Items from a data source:
•••••

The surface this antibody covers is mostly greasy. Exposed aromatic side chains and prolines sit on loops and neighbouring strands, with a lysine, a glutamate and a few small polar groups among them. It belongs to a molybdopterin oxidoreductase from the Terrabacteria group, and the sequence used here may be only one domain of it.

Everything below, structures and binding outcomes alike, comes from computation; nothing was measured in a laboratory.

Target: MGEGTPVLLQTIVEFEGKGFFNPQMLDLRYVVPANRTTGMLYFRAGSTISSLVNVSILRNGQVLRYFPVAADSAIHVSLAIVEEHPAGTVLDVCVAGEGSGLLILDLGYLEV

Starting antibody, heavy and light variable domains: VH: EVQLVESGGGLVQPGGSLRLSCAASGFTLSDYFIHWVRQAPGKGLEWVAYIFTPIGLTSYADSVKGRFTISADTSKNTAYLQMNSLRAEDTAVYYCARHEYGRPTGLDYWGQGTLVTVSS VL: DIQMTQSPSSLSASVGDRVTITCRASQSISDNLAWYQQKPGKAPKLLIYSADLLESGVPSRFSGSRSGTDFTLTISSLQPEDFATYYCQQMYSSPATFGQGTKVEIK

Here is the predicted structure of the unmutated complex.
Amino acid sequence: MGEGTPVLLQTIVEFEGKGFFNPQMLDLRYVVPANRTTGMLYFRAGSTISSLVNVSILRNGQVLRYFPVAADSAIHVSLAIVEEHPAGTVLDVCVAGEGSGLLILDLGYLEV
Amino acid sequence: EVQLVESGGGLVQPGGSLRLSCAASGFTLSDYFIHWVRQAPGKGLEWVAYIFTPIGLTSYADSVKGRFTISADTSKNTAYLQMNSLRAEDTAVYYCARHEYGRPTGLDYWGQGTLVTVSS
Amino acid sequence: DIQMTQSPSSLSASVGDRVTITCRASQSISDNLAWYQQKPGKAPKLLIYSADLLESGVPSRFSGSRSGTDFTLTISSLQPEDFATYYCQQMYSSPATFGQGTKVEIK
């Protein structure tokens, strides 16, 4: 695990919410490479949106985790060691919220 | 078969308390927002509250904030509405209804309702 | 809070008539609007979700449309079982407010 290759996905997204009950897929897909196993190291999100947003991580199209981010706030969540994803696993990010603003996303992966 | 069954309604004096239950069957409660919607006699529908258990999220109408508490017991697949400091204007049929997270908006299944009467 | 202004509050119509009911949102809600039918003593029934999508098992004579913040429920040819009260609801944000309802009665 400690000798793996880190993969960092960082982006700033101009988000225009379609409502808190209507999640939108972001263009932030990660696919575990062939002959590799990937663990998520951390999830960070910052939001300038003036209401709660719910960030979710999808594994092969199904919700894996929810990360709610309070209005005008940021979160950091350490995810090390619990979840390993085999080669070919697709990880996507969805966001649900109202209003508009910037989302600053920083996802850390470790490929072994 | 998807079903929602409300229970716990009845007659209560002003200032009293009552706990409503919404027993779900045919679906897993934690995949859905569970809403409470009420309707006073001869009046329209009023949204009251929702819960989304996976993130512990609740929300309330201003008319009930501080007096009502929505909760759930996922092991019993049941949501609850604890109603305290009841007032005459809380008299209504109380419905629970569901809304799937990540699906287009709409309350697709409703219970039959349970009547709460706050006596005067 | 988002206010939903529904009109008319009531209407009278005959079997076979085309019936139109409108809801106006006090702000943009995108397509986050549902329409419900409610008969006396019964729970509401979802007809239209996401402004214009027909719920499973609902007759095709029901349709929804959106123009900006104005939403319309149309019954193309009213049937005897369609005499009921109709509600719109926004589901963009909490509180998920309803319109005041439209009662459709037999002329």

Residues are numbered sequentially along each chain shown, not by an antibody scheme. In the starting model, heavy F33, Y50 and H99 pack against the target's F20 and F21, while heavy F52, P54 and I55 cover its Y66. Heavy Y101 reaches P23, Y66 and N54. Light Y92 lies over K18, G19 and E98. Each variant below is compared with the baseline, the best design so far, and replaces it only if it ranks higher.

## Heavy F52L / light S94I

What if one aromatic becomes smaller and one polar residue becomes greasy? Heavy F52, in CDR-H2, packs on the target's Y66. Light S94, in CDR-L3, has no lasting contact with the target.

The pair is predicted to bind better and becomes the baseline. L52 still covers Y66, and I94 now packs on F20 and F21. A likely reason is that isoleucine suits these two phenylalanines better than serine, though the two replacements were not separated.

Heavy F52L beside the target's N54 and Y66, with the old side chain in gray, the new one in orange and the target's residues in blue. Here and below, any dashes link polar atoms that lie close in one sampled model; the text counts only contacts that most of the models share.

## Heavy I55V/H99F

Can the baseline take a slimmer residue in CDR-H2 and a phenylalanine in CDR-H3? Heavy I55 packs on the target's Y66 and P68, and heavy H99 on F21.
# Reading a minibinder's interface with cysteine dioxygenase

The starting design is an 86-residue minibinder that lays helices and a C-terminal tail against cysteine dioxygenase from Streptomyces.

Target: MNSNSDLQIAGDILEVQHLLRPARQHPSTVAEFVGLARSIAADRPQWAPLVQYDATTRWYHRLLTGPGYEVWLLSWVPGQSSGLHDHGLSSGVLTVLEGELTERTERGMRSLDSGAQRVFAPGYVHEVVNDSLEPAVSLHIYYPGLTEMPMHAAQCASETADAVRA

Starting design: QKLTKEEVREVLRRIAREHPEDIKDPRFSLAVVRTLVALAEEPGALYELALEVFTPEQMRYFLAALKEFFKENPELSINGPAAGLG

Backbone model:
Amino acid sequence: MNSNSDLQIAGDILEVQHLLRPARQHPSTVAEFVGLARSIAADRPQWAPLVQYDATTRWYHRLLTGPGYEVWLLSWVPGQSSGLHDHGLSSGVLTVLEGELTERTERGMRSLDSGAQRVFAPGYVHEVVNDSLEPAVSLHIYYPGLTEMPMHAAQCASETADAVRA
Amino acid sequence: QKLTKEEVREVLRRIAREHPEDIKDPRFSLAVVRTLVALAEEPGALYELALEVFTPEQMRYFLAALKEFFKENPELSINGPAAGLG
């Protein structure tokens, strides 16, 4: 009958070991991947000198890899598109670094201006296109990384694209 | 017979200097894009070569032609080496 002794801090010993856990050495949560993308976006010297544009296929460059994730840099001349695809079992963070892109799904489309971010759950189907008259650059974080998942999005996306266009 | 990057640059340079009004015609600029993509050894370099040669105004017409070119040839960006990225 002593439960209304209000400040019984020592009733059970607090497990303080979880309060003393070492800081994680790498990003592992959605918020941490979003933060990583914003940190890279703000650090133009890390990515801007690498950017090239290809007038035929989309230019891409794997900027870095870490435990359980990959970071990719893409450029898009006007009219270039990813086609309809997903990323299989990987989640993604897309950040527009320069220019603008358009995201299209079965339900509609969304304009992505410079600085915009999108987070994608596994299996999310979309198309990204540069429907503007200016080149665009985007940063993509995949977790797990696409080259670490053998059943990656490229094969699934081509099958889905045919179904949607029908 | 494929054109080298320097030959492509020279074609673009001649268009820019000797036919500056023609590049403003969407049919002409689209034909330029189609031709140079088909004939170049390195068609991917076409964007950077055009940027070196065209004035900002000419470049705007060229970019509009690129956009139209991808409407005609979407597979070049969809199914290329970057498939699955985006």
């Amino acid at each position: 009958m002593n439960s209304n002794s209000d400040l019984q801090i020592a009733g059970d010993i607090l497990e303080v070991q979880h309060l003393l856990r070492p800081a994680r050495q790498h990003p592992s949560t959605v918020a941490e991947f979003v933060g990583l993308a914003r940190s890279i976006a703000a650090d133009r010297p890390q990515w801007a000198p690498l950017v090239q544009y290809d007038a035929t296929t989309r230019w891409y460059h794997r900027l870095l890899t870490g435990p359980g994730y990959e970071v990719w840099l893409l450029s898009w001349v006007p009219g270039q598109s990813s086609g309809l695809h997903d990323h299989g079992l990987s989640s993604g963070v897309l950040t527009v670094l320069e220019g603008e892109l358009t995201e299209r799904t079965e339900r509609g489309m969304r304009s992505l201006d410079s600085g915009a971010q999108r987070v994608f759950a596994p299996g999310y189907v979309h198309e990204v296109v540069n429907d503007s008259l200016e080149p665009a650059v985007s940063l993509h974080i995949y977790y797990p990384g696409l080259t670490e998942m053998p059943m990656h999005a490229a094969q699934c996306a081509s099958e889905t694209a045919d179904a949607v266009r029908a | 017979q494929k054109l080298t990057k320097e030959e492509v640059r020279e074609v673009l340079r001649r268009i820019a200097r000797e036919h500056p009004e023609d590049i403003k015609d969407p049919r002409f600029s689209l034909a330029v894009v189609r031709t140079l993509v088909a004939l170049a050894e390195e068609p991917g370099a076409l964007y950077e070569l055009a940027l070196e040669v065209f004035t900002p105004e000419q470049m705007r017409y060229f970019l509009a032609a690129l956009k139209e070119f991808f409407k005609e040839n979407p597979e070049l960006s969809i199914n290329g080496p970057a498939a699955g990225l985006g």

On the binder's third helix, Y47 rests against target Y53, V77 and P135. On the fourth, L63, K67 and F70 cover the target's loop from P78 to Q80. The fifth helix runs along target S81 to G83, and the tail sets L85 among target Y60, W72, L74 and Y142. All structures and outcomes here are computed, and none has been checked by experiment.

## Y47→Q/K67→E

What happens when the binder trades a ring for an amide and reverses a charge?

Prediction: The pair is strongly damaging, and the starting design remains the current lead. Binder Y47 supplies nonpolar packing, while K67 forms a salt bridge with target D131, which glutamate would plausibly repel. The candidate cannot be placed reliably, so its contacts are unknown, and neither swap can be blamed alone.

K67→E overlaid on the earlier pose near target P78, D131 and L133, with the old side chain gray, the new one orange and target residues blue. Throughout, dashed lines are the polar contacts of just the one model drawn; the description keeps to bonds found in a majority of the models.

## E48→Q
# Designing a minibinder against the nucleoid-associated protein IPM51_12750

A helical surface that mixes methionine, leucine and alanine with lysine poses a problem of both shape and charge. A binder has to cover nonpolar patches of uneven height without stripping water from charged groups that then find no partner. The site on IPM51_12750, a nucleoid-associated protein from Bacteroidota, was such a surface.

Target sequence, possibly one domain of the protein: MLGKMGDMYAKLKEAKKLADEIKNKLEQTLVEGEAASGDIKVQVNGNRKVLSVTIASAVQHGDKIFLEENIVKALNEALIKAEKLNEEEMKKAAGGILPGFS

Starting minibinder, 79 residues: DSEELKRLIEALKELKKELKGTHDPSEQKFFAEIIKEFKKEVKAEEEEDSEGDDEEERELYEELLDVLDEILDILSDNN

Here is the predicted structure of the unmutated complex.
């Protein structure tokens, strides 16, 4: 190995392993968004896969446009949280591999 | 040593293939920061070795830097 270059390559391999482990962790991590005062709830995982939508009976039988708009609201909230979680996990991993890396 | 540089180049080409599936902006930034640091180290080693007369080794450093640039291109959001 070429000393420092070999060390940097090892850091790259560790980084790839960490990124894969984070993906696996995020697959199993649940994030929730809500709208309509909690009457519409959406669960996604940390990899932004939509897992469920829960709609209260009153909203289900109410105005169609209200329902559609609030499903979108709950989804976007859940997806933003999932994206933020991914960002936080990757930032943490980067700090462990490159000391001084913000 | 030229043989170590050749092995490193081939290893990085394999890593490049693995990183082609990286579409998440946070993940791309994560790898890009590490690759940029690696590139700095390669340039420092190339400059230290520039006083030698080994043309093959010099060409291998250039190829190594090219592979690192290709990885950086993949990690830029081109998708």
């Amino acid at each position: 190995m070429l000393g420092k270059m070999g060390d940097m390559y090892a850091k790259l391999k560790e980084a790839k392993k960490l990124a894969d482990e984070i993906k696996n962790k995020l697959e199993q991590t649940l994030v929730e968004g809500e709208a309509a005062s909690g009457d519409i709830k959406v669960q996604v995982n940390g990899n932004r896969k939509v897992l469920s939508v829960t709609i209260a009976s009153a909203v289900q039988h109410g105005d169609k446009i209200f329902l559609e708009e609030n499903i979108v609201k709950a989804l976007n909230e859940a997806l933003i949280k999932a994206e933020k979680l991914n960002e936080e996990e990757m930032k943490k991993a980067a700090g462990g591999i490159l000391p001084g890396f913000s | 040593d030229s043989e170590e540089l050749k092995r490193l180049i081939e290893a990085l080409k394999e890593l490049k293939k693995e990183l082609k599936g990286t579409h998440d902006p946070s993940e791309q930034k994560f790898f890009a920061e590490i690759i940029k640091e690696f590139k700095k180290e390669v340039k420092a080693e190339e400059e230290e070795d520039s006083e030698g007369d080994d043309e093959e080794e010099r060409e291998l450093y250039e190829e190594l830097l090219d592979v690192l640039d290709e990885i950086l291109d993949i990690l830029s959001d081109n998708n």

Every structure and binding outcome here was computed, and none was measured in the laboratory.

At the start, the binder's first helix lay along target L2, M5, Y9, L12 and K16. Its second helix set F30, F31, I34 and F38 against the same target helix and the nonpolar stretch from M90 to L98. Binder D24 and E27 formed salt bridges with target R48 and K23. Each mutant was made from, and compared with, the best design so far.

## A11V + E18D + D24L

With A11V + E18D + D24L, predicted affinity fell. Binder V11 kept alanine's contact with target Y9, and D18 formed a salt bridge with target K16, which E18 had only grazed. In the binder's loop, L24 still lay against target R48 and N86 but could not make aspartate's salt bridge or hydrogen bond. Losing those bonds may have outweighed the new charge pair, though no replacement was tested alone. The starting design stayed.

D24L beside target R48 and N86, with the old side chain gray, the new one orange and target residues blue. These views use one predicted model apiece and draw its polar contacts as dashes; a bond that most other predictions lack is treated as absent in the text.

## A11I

•••••

# What needs to be done
Scan the data above for the word "alone" and report every line where it is found.

# Your solution
Prediction: The pair is strongly damaging, and the starting design remains the current lead. Binder Y47 supplies nonpolar packing, while K67 forms a salt bridge with target D131, which glutamate would plausibly repel. The candidate cannot be placed reliably, so its contacts are unknown, and neither swap can be blamed alone.
With A11V + E18D + D24L, predicted affinity fell. Binder V11 kept alanine's contact with target Y9, and D18 formed a salt bridge with target K16, which E18 had only grazed. In the binder's loop, L24 still lay against target R48 and N86 but could not make aspartate's salt bridge or hydrogen bond. Losing those bonds may have outweighed the new charge pair, though no replacement was tested alone. The starting design stayed.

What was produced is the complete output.